Manolo sempre caldo. Wolfsburg o Cagliari, entra, tira e segna

Cagliari-Napoli Gabbiadini esultaLetale. Come il suo sinistro. E velocissimo. Perché a Manolo Gabbiadini ieri sera sono bastati appena tre minuti. È entrato per Hamsik dopo 11 minuti della ripresa e al 14’ ha sganciato il sinistro, la sua arma letale, da venti metri. Niente da fare per Brkic. E un altro gol al Cagliari nel tempio di Gigi Riva, Rombo di tuono che col suo sinistro magico faceva urlare il S. Elia e fece innamorare tutta Italia. Gabbiadini non ha pietà del Cagliari, fece gol ai rossoblù anche con la maglia della Samp quando faceva sorridere Sinisa Mihajlovic. Ma Manolo ama ripetersi. Perché pure giovedì a Wolfsburg in Germania, è entrato al minuto 30 e ha colpito al minuto 32. Un amuleto per Rafa Benitez, una sicurezza per il Napoli che ha più frecce nel suo arco e ha un’intercambiabilità incredibile nei suoi attaccanti. Segnano tutti. È a quota 13 il Pipita Higuain, sono a quota 11 Callejon e, appunto Gabbiadini.

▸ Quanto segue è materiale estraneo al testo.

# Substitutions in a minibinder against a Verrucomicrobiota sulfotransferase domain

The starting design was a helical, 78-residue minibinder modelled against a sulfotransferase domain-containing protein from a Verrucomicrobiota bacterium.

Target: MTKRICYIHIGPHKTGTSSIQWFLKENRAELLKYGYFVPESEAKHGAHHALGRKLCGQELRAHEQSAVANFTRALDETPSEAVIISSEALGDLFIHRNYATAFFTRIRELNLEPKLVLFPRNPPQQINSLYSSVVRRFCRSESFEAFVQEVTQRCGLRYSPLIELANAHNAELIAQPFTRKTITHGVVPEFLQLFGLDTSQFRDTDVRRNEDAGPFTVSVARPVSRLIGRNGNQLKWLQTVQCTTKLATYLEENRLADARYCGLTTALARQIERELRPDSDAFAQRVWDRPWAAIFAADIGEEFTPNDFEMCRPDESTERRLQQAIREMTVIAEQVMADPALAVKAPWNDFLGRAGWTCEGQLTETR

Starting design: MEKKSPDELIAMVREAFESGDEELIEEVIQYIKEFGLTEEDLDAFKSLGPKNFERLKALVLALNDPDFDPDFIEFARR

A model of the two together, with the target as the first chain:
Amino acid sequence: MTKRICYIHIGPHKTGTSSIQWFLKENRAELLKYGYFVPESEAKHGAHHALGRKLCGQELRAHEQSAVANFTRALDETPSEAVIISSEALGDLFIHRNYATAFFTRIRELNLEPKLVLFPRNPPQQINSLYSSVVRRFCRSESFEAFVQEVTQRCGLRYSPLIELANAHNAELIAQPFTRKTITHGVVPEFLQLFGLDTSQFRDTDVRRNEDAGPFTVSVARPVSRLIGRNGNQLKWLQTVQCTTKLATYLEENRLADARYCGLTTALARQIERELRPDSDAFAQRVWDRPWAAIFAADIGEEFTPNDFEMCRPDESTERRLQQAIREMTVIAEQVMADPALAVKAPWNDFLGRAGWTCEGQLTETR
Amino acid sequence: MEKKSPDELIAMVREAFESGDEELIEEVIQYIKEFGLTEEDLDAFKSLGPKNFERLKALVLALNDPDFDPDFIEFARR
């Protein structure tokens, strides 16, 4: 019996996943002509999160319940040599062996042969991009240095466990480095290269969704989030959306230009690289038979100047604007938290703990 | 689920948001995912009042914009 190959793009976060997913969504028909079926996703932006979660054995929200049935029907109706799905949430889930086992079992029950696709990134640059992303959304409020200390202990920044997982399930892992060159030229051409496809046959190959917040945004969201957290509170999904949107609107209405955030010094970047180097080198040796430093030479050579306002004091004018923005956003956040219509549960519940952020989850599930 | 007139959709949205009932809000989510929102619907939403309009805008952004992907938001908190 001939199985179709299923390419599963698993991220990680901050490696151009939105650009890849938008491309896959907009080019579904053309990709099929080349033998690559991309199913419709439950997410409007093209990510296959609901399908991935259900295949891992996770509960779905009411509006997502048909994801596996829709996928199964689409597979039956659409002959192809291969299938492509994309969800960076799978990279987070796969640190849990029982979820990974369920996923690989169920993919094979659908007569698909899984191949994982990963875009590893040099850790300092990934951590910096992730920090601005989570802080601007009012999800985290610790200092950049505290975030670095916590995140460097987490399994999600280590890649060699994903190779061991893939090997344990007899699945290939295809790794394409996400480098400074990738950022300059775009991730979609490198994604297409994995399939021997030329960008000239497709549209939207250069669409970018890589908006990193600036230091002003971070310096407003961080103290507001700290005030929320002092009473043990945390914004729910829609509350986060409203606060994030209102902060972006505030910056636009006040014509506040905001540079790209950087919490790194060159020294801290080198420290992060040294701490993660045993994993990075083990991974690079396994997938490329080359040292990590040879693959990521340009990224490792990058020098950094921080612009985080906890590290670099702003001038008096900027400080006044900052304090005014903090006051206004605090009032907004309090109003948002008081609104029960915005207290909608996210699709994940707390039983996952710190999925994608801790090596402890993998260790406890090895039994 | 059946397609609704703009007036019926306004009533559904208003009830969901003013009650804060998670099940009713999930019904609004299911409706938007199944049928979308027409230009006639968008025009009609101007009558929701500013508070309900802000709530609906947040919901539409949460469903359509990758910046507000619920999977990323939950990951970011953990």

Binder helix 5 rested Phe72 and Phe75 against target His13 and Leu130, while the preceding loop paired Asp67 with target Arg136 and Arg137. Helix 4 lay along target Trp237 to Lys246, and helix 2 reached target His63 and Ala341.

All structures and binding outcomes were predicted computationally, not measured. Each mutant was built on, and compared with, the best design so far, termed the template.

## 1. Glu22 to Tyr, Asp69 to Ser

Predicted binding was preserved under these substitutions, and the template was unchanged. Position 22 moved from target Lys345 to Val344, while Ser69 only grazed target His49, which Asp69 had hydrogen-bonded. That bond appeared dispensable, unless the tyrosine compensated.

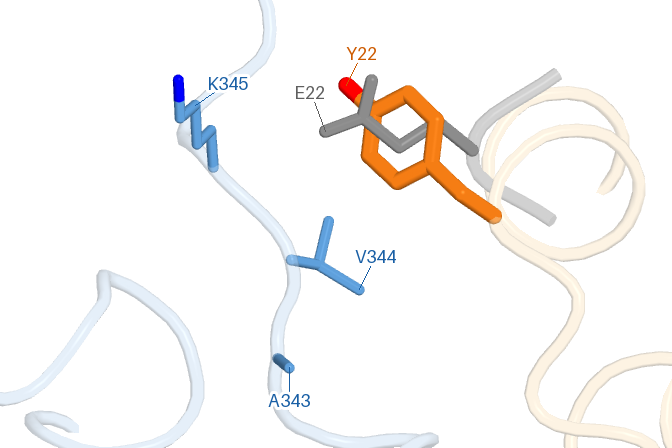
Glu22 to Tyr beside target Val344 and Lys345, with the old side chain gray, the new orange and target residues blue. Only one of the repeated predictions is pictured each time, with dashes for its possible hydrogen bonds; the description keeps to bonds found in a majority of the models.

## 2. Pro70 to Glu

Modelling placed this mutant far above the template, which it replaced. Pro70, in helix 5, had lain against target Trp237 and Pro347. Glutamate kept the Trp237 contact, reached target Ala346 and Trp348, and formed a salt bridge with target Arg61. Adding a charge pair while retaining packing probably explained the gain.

NAPOLETANO Quando il bergamasco Manolo è arrivato a Napoli da Genova sembrava che fosse difficile l’ambientamento. Un freddo, timido, riservato come lui in una città calda, appassionata, verace. «Chissà quanto ci metterà Gabbiadini», il commento dei più. Ci ha messo pochissimo e ci mette sempre di meno. A fare gol. A Napoli ha legato con compagni e ambiente. Vive a Posillipo, si è inserito. Conosce bene Lorenzo Insigne con il quale ha condiviso la bella esperienza dell’Under 21, culminata col secondo posto (in finale contro la Spagna) all’Europeo in Israele. Anche nell’Under Devis Mangia usava spesso Manolo come arma tattica. Il titolare era Immobile, ma lui, Gabbia, quando entrava con la maglia numero 21 colpiva. Col sinistro. Come sempre. Come ha fatto ieri, come ha già fatto con la 23 del Napoli contro Chievo, Palermo e Udinese. «Ne ho fatti quattro, sono contento, va tutto bene», confidava ieri a taccuini chiusi (il Napoli non parla e il silenzio sembra protrarsi, può darsi porti bene per arrivare fino in fondo in Europa League) quando scambiava la maglia e i pantaloncini con Samuele Longo, un altro caro amico col quale ha legato tanto in Under. I due si sono abbracciati, Longo ha avuto il conforto e le belle parole del compagno che capisce la situazione di difficoltà in cui si trova il Cagliari. Perché Manolo si fa voler bene da tutti, non crea un problema, ai compagni e, soprattutto agli allenatori che ancora non lo schierano titolare.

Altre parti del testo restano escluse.